Cela –con su mansa y carpetovetónica garra de oso
asida a la estilográfica- sentenció –entonando la engolada voz del académico
precoz- que ningún día sin línea escrita. Su discípulo –letraherido de frío
invernal y sin embargo alta temperatura metafórica- Francisco Umbral no
concebía el significativo oficio del escritor fuera de las veinticuatro horas
del día. Así imaginaba yo cotidianamente a Juan de la Plata: en el huecograbado del
tecleo diario. Acariciando su vieja máquina del alfabeto al hilo del
pensamiento –del dato insurrecto al fin hallado- mientras apostaba doble contra sencillo a
favor de la machadiana fórmula del
camino en marcha, de la obra acumulativa, como la vida a menudo grávida del
periodista a ultranza y asimismo a la antigua usanza. Juan de la Plata era más polifacético
que poliédrico: redacción clara como el plateresco de una tarde antigua y nunca
vetusta.

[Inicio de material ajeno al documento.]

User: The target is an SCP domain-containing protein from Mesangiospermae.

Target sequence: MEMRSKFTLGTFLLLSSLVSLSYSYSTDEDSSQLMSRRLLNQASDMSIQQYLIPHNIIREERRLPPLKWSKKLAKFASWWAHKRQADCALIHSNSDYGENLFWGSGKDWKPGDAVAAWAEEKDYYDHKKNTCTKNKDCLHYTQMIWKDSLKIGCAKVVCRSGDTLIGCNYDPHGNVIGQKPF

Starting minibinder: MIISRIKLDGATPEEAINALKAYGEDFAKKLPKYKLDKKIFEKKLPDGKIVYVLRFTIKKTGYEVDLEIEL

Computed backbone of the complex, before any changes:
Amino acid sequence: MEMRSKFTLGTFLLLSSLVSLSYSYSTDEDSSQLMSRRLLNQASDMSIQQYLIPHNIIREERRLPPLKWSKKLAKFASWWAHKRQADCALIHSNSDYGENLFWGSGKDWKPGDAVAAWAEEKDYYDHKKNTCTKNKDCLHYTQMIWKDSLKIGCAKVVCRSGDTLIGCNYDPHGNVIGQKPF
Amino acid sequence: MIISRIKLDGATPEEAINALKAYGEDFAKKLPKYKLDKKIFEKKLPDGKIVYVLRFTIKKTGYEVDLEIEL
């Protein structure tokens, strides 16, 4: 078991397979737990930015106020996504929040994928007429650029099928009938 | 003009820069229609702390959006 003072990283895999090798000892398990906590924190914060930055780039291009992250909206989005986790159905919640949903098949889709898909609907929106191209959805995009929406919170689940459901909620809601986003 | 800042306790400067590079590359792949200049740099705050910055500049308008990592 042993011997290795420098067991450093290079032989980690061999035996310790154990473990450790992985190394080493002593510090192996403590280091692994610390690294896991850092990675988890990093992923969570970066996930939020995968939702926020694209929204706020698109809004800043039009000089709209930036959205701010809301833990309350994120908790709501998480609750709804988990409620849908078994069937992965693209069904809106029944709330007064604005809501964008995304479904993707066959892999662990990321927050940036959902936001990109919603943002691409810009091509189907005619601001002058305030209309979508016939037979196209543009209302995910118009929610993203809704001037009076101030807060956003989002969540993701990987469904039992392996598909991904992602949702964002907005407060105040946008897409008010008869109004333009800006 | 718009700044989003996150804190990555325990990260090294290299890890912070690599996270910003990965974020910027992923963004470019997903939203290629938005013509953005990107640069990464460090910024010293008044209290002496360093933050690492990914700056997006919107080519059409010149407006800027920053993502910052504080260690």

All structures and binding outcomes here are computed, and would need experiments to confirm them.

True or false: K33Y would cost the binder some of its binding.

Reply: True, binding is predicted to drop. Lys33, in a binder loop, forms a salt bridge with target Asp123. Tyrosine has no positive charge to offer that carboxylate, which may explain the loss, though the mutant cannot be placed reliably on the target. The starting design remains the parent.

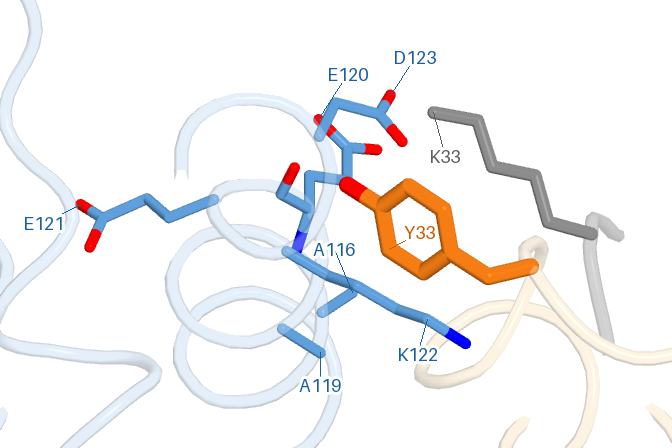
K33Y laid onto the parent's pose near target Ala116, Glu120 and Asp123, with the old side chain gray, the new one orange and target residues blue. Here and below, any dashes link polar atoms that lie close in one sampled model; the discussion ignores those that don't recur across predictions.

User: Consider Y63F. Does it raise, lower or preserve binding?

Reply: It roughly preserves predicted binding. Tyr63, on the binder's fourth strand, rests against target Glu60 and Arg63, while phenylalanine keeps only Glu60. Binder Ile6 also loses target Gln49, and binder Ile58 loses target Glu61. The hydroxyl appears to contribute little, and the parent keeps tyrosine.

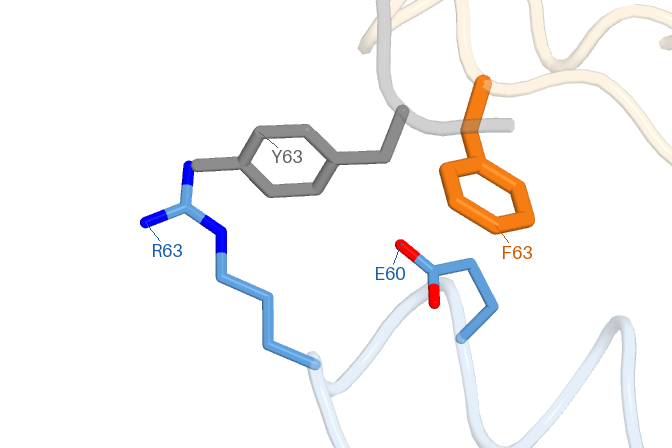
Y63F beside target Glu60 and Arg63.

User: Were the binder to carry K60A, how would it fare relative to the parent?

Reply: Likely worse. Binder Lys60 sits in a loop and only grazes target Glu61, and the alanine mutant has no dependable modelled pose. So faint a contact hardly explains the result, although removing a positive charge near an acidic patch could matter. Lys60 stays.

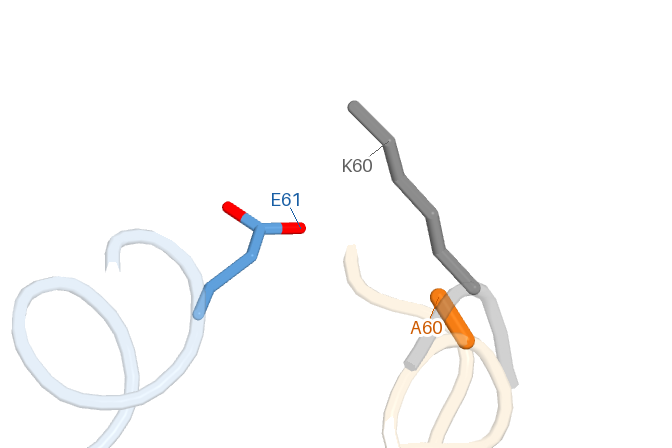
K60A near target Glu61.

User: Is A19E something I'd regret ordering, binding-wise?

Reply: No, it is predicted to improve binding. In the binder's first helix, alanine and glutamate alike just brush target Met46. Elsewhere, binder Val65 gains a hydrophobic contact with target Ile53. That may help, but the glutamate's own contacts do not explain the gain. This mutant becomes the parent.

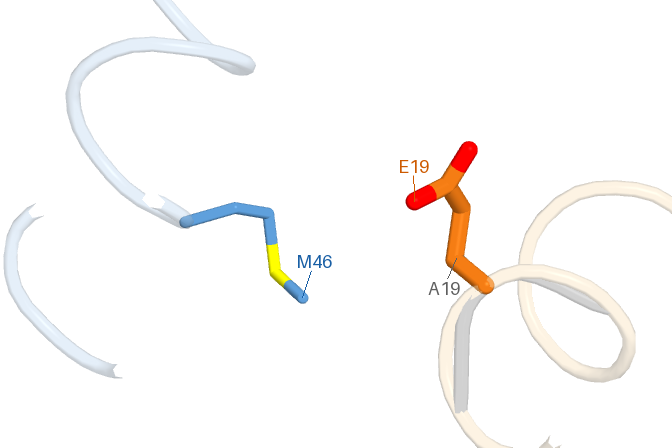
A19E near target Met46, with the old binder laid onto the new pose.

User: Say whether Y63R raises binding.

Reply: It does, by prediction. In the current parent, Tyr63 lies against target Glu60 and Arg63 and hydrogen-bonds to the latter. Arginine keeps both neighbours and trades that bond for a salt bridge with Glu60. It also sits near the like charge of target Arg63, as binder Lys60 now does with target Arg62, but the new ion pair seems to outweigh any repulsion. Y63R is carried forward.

En su bastón de madera tallada con primor de tallista anónimo, clásico
y no clasista, sustentaba la sabiduría del autodidacta: esa intelectualidad que
jamás permite el impasse del eventual descanso anodino. Trabajador –oh témpora-
cuya tenacidad se batía en duelo con el minutero del reloj. Creador indómito de
la Cátedra de Flamencología a sabiendas de la trascendencia del legado de
generación en generación. Su periodismo constante destacaba no por decantación
sino por demarcación. Jerezano de pura canela en rama. Su enfermedad fue
menguando a bocajarro el activismo de la concatenación de palabras. Juan o el
jerezanismo de colectiva lectura matutina. La remembranza del ayer recobrado.
El testamento de sus libros revive –como un legado de inmortalidad que sigue
abriendo brecha- en los estantes de las bibliotecas particulares, domésticas,
de esta ciudad hoy empapada de lágrimas derramadas a compás.